The data would also empower outside groups to hold firms accountable to their climate claims. Suddenly, it would be relatively easy to compare the carbon emitted by Uniqlo versus Gap, In-N-Out versus Taco Bell, or Amazon versus Walmart, for example. Legal scholars Michael Gerrard of Columbia University and Eric Orts of University of Pennsylvania expect advocacy groups will also rank companies by their emissions, as many do with the limited data available today, which could lead firms to try and improve their ranking.

The Science study I referenced earlier illustrates the opportunity there. The authors analyzed voluntarily reported emissions data for nearly 15,000 publicly traded companies. After normalizing the data by calculating it as a fraction of those firms’ operating profits, emissions varied widely even within each industry, with medians that were much lower than the means. They found that if all firms with emissions above their industry’s median made reductions to achieve the median, total emissions would decline by more than 70%.

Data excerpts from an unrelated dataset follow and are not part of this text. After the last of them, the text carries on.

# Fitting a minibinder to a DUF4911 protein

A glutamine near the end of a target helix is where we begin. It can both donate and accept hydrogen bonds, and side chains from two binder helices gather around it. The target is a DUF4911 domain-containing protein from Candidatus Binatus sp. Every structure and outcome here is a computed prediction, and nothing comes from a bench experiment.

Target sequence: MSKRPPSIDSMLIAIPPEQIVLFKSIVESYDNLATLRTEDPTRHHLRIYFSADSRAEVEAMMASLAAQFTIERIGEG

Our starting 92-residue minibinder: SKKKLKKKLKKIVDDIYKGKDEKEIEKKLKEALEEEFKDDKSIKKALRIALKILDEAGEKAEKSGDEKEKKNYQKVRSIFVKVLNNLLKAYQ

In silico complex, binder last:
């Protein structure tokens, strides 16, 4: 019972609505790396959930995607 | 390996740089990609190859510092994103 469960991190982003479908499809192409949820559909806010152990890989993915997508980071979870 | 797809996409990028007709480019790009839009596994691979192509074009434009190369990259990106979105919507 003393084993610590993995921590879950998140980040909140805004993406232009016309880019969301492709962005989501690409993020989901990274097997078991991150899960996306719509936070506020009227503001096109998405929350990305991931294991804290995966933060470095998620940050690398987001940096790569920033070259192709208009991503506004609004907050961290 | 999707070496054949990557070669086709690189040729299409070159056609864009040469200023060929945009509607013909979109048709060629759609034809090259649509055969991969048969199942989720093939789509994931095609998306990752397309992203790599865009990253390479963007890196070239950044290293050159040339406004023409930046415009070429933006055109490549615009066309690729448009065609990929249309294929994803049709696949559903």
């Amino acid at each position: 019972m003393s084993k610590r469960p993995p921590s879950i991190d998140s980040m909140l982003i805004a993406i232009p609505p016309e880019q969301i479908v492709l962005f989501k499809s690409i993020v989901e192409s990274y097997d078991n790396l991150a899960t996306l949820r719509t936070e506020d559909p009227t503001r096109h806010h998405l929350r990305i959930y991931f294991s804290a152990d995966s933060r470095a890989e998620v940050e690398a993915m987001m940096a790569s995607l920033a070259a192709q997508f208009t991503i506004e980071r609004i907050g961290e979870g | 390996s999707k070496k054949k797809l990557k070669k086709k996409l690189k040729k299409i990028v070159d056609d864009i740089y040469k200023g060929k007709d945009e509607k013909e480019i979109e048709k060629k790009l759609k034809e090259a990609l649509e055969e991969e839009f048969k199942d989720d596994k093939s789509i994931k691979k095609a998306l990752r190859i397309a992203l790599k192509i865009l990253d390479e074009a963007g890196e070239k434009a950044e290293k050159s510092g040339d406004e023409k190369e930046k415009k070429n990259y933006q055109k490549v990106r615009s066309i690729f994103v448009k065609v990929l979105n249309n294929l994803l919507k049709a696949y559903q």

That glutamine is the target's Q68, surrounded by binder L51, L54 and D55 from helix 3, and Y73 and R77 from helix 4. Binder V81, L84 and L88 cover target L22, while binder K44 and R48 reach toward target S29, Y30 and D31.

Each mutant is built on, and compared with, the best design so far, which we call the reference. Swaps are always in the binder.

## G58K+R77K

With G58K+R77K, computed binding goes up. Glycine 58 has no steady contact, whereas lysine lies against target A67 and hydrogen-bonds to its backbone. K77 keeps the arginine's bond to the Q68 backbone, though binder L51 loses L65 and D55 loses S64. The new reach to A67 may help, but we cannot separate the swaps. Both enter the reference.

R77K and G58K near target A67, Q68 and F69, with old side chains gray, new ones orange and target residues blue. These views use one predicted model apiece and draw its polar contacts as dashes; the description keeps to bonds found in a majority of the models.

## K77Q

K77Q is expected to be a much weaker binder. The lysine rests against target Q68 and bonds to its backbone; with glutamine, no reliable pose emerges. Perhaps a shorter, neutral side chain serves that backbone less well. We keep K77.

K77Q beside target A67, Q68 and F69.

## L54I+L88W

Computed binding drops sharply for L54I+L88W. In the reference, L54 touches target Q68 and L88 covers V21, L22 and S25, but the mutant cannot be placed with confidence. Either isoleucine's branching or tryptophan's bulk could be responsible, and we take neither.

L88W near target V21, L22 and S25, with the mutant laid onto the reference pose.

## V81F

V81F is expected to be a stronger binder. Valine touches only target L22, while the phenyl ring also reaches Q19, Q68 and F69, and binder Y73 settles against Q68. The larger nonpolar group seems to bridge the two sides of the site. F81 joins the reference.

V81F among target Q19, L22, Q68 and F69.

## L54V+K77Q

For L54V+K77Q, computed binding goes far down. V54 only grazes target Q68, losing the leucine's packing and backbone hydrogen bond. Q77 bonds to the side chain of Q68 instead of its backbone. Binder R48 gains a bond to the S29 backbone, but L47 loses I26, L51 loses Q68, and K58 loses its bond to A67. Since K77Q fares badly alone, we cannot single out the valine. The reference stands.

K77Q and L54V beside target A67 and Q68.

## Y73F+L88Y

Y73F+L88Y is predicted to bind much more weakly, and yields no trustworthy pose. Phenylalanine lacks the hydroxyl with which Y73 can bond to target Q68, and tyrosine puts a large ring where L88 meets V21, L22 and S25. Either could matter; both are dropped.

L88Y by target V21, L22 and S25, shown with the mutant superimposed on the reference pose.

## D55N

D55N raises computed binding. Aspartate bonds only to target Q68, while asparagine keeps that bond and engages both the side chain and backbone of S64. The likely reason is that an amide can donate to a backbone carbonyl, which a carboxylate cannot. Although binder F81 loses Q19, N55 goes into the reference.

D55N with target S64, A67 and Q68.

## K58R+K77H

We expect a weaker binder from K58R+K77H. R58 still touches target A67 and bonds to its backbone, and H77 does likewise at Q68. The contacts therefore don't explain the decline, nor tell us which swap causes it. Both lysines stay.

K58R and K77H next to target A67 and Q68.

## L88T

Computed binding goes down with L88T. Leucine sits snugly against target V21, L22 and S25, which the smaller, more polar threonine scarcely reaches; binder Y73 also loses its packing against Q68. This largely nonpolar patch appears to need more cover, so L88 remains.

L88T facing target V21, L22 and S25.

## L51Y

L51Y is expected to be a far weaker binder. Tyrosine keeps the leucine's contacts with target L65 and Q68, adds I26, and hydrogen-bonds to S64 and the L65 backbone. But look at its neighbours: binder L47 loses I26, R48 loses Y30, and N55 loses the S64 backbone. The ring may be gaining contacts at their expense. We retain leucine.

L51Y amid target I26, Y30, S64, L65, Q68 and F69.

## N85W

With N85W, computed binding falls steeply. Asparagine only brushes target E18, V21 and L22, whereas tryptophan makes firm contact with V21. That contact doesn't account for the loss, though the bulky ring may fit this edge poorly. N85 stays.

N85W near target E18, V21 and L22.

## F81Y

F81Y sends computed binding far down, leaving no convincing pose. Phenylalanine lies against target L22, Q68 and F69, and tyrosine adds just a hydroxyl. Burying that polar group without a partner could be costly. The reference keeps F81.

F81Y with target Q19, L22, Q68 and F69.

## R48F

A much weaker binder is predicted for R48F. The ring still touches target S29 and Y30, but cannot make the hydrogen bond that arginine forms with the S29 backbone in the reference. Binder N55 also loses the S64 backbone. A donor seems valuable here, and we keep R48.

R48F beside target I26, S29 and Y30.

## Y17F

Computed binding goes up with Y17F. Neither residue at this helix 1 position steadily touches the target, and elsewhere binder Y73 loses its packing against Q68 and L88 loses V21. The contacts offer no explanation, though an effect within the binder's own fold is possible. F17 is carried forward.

A number of companies have come out in support of the California bills, like Microsoft, Ikea, and some of the biggest trade groups representing American clothing brands. There has also been intense opposition from agricultural and food businesses, airlines, cement companies, chambers of commerce, and the Western States Petroleum Association, which represents the oil and gas industry. Opponents have spent more than $7 million on lobbying efforts, according to an analysis by The Lever’s Rebecca Burns.

But it seems that even if the California bills don’t pass, it’s only a matter of time before companies face similar requirements elsewhere. The European Union is close to finalizing standards for emissions disclosure that will apply to some 50,000 companies, including many headquartered in the United States, beginning in 2024. In the U.S., the Biden administration’s “Buy Clean” initiative requires the government to procure building materials that meet certain carbon thresholds, meaning manufacturers will have to measure and report their emissions. A number of states have passed or are contemplating similar programs. There are also the upcoming SEC rules I mentioned earlier.

“When you take a step back, it is an unequivocal trend that the world is moving to more mandatory climate disclosure,” said Rothstein.